What to work on:
Where a line holds the word "better", copy it from the records.

[Data extracted from a collection]
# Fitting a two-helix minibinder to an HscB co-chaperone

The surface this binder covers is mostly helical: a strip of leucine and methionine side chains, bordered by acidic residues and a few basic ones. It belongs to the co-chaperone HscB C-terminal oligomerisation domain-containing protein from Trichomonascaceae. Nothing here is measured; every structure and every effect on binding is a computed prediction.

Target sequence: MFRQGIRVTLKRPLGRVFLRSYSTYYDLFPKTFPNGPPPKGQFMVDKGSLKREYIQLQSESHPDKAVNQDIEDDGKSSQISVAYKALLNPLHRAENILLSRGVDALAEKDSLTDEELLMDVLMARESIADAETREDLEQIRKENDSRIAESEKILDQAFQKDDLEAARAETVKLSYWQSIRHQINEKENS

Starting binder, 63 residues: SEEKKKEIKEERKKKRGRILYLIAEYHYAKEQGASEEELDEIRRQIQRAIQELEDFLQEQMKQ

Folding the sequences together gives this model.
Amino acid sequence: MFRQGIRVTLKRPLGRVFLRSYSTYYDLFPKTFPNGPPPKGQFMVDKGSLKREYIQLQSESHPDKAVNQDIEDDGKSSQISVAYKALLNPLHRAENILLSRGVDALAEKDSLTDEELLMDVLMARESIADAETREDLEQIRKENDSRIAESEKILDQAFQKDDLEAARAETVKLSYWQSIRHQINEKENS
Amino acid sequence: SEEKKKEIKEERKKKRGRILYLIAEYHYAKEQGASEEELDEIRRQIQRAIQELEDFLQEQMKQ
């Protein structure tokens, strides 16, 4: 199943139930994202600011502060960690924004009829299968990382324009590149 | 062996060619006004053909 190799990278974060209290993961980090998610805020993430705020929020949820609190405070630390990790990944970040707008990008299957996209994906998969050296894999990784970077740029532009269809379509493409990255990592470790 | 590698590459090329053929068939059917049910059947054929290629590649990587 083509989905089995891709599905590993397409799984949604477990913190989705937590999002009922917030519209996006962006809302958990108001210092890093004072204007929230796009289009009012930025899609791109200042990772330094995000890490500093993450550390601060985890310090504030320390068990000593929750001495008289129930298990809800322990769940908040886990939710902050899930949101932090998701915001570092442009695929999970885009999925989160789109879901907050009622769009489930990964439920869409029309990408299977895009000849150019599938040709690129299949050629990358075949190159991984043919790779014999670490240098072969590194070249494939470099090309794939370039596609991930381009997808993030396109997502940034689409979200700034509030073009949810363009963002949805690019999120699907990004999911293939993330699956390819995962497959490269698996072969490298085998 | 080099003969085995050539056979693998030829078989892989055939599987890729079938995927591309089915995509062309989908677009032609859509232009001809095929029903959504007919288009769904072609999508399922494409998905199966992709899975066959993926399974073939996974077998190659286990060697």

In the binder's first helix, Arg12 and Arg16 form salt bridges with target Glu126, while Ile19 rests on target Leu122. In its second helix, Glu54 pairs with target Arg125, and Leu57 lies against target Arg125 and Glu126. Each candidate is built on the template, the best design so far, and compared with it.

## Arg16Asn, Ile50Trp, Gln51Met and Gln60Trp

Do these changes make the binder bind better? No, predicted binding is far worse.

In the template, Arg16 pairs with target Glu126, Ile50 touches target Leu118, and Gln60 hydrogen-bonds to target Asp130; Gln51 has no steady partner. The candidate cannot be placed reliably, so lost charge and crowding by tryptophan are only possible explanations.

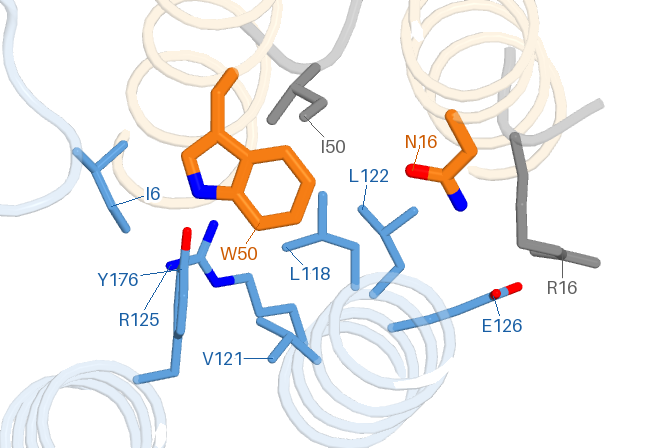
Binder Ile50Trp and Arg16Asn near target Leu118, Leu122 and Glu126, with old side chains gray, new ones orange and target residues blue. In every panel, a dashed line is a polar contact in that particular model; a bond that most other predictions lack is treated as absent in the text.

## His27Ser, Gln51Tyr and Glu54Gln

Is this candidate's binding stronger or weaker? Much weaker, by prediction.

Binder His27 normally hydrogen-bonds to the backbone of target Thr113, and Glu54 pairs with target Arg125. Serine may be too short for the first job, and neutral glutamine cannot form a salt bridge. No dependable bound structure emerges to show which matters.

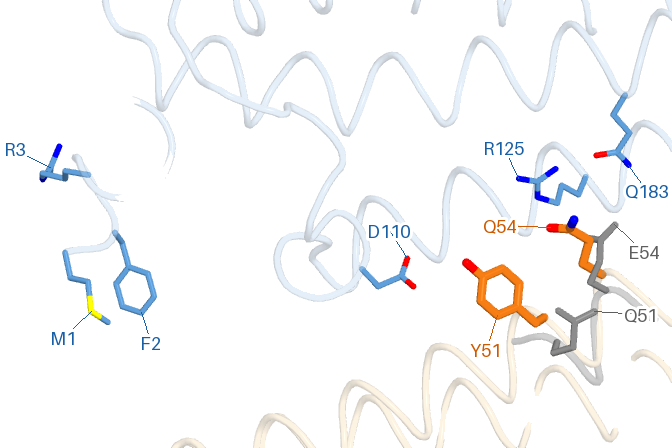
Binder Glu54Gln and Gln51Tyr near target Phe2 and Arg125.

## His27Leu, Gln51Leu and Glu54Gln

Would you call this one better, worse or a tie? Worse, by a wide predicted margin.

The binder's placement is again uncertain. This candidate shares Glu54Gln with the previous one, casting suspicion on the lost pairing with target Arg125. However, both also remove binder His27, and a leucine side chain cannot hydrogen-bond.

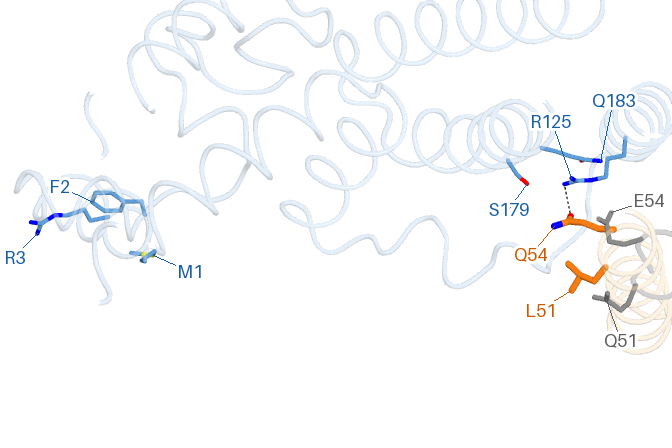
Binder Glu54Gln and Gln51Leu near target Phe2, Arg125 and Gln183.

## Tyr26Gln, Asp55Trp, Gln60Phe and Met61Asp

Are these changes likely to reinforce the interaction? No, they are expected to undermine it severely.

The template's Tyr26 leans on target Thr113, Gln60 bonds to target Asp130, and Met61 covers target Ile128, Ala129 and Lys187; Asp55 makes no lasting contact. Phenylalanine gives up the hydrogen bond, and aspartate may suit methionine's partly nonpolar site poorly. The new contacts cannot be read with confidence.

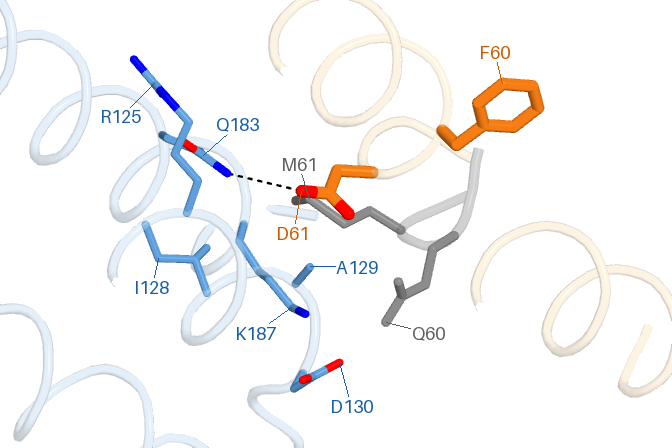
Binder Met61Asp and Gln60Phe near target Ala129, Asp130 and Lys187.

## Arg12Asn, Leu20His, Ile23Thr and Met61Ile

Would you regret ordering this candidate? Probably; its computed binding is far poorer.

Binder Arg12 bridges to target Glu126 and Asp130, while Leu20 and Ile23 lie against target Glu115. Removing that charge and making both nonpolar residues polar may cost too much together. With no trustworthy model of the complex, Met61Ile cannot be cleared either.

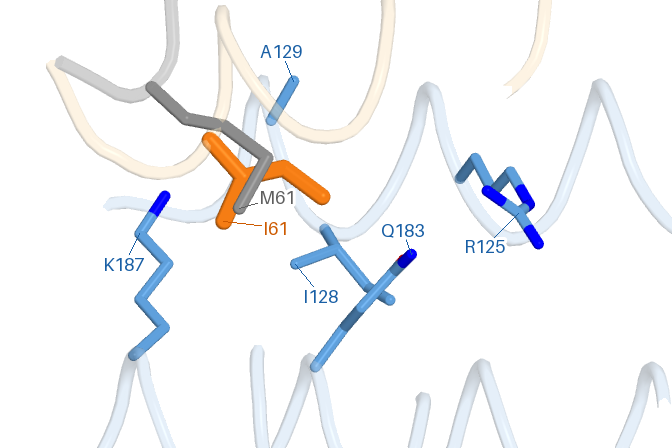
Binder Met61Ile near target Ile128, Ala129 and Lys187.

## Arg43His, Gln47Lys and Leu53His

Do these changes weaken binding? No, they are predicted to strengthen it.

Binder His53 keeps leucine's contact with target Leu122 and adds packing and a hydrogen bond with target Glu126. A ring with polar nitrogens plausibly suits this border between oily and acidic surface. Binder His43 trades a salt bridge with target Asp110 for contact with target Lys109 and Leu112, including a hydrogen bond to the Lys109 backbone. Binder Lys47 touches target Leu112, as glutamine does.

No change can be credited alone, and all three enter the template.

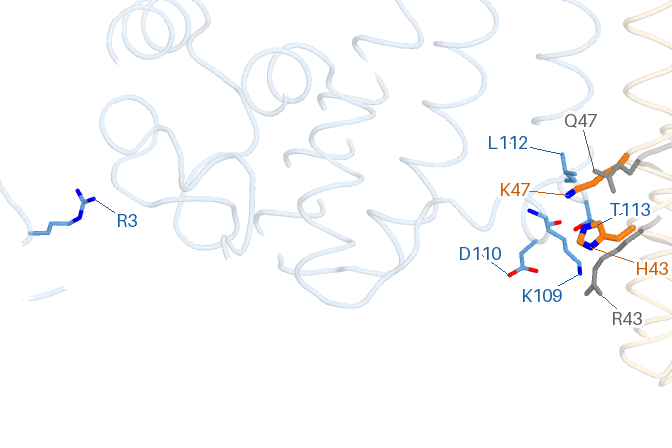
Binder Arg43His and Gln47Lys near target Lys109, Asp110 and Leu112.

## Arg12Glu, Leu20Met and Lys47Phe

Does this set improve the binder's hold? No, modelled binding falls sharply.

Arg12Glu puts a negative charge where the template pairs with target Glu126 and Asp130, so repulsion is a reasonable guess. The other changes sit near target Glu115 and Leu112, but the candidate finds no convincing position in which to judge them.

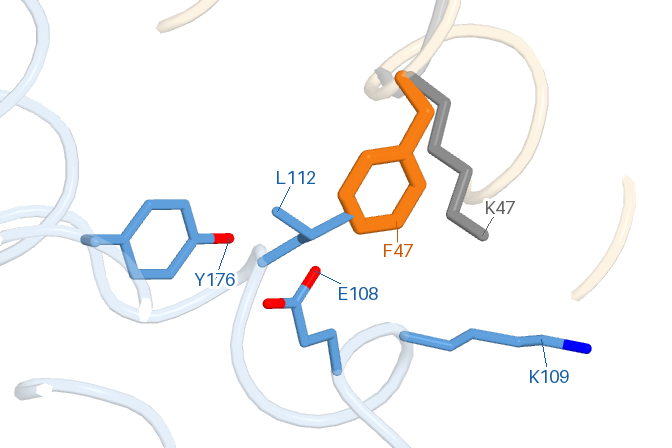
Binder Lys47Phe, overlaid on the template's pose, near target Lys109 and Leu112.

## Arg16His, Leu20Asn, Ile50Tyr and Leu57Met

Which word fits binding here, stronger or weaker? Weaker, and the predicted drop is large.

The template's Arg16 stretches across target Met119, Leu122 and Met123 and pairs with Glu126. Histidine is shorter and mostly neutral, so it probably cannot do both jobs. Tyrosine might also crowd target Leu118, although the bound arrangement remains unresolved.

Task response:
Do these changes make the binder bind better? No, predicted binding is far worse.
Would you call this one better, worse or a tie? Worse, by a wide predicted margin.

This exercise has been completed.